Both of these initiatives I’ve mentioned have come up against strong local opposition, which some deride as being a vocal minority. And to that I say, so what? In a country where only 50 percent of the electorate actually votes, anyone who does, regardless of who they choose, is part of a vocal minority. If a group of concerned citizens can make an impact, especially in local politics where they are being affected, then all the more power to them. There is a difference between grassroots action and astroturf, however, and it is important the distinction be made: a grassroots effort starts with a ragtag group of local citizens banding together and building up support for some policy; astroturf starts from the top, from outside (usually commercial) interests, and then works its way down, gaining some local support but always being propped up by out-of-towners with deep pockets. So it is with Proposition 2 in Idaho, funded by New York millionaire Howard Rich, and the LNG line, a vast commercial enterprise that will create some great jobs and profits, if it doesn’t explode and kill us all.

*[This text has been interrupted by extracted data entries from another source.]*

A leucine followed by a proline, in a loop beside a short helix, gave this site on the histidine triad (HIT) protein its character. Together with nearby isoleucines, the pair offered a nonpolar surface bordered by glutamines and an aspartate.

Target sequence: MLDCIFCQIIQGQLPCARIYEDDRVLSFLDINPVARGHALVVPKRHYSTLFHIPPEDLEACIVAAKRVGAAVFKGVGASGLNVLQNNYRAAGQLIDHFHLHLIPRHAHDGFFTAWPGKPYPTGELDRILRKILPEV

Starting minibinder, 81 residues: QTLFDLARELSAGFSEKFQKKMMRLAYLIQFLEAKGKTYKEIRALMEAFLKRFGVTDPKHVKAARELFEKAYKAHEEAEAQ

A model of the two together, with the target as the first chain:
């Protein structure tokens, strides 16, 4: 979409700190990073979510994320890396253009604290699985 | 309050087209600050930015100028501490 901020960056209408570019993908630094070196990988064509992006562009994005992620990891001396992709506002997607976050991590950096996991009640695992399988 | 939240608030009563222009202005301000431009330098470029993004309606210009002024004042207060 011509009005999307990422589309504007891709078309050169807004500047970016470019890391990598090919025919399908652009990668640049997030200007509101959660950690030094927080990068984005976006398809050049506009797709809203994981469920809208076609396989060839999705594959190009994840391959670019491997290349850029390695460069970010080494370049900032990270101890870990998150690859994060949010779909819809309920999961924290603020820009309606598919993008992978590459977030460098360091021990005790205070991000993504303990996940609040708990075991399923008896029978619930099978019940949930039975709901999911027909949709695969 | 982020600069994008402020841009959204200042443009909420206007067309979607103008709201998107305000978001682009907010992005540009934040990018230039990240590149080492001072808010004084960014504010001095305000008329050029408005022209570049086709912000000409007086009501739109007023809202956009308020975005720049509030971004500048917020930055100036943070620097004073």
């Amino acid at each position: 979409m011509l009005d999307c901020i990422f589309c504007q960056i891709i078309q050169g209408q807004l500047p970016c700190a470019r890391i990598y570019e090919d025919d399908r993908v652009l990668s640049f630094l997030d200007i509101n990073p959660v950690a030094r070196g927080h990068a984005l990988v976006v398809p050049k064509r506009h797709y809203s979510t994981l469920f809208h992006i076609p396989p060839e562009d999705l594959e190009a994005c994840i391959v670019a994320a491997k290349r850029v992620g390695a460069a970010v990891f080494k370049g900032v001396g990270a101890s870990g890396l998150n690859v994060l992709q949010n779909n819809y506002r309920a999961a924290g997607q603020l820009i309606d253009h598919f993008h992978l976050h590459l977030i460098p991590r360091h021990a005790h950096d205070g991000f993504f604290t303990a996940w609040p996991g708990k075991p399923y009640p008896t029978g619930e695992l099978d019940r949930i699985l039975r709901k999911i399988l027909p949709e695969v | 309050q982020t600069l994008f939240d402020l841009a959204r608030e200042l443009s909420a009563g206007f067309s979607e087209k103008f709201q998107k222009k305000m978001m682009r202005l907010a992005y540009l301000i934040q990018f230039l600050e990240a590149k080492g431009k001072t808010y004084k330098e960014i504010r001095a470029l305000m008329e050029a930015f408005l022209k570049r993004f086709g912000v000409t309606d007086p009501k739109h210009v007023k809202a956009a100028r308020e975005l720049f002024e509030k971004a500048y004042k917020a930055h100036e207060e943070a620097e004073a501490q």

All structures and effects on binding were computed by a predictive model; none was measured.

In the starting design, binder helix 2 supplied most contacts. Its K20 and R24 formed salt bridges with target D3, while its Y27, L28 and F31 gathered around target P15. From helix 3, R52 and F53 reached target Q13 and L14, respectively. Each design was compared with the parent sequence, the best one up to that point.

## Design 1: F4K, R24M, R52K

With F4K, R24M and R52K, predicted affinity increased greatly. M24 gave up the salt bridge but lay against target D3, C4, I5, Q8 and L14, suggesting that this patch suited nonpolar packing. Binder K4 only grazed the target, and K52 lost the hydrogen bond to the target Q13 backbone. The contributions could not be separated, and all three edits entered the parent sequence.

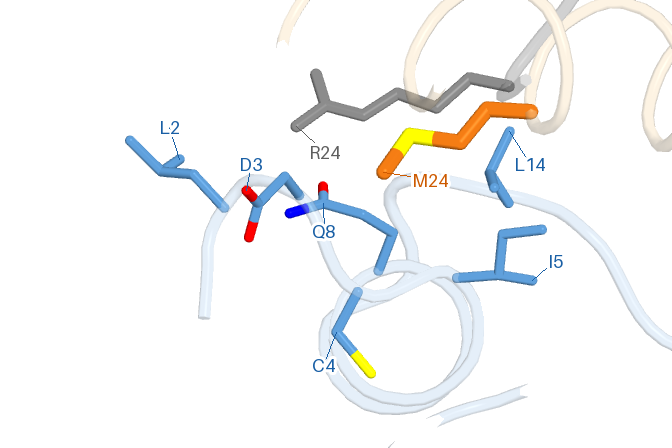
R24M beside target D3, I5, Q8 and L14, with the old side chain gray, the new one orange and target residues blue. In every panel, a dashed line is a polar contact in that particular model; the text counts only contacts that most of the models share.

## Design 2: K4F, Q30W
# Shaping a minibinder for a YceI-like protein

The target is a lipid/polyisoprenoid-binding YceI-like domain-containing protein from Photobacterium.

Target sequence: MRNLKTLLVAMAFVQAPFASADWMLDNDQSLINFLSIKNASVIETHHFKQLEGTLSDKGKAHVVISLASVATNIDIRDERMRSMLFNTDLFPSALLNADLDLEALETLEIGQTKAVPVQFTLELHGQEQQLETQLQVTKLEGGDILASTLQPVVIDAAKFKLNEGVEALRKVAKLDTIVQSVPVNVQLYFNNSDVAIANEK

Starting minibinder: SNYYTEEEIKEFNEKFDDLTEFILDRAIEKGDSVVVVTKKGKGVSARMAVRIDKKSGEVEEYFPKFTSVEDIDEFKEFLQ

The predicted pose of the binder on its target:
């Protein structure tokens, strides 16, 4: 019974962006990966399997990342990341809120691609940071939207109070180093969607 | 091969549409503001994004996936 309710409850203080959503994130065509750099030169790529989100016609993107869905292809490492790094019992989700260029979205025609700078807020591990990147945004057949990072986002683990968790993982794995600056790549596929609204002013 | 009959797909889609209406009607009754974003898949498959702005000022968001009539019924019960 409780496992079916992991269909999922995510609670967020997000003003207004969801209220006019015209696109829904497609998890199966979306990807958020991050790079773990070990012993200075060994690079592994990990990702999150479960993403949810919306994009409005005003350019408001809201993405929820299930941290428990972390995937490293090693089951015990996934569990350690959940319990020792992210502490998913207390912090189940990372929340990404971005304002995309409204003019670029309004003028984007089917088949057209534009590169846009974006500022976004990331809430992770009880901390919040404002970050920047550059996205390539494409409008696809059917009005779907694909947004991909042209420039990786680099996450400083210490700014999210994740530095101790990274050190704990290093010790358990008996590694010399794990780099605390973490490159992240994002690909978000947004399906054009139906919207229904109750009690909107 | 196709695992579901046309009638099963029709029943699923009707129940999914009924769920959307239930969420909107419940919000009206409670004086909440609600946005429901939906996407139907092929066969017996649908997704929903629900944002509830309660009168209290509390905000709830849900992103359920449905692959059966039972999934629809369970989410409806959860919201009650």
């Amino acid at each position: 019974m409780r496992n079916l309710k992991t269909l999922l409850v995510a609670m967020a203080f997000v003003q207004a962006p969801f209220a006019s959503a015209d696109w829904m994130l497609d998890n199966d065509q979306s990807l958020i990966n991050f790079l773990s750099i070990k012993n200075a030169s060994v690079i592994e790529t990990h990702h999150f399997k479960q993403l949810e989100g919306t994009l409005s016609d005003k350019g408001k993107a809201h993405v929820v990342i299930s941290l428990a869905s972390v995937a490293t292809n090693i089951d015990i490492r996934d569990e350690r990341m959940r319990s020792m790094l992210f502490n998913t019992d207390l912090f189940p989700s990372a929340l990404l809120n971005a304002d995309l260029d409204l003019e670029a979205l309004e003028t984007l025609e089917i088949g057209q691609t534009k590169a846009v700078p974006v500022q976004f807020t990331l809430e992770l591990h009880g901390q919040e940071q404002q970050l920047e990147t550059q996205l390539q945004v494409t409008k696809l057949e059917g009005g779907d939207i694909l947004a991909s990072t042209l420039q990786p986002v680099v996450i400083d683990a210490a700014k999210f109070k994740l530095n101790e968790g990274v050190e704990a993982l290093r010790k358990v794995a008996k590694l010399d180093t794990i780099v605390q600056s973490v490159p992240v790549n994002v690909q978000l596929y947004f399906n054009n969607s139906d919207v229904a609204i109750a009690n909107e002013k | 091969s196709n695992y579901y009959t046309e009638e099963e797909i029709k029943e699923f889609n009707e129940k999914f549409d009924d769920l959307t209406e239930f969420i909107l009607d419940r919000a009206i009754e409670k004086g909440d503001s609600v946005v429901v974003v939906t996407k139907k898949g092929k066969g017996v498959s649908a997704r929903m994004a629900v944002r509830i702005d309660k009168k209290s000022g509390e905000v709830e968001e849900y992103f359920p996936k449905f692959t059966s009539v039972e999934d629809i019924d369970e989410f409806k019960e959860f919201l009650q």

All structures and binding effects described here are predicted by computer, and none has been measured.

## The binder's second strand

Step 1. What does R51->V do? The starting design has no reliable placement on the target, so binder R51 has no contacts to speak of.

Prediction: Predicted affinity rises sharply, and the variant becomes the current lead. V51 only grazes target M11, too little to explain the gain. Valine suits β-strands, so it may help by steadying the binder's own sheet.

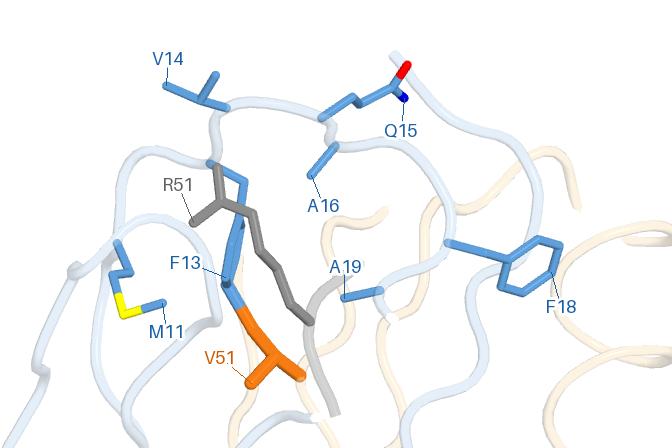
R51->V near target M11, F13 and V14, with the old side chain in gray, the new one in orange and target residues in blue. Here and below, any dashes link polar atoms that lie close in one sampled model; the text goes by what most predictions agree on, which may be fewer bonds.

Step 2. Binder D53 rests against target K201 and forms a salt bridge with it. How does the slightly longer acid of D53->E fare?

One side rallies the citizenry to testify against the proposal, the other pays lawyers hundreds of dollars an hour to rationalize a position. The majority of people, however, either cares too little or are too busy to get involved. And it’s certainly a lot easier to bitch about something you had nothing to do with than it is to take responsibility for a choice that may not pan out as you think it will.

So there’s our republican democracy today: no longer an Athenian ideal of citizen participation, but rather like some spurious hobby or sporting event, where the handful who are interested can spar. Imagine if voting was mandatory, or on a related note, if not just a majority of the voters but of the electorate had to choose something for a decision to be made. It’s not realistic and maybe not even desirable, but wouldn’t it be nice to see more people taking their share of this commodity that we’re so eager to export to the rest of the world? Just a thought. But really, the voter participation statistics are likely to take another hit; the religious right will probably sit this one out because of the Foley scandal.

Then again I could just be getting my hopes up. The Democrats are great at screwing the pooch (see their selection of John Kerry as their presidential candidate), and no matter who rules in Congress, there’s still a Republican president with a veto at his disposal. And party dominion waxes and wanes as surely as the moon; the Democrats became bloated, corrupted, and complacent and were replaced in 1994, and now the Republicans are likely to suffer the same fate, as will the Dems again at some future point. But hey, we do what we can. I’ll close this with an appropriate entry from satirist Ambrose Bierce’s classic Devil’s Dictionary:

Conservative, (n)
A statesman who is enamored of existing evils, as distinguished from the Liberal, who wishes to replace them with others.

Happy ballot-days!

*In the article that ran I wrote that Hastert was House Majority Leader, an obvious error that I should
have caught and have corrected for this page.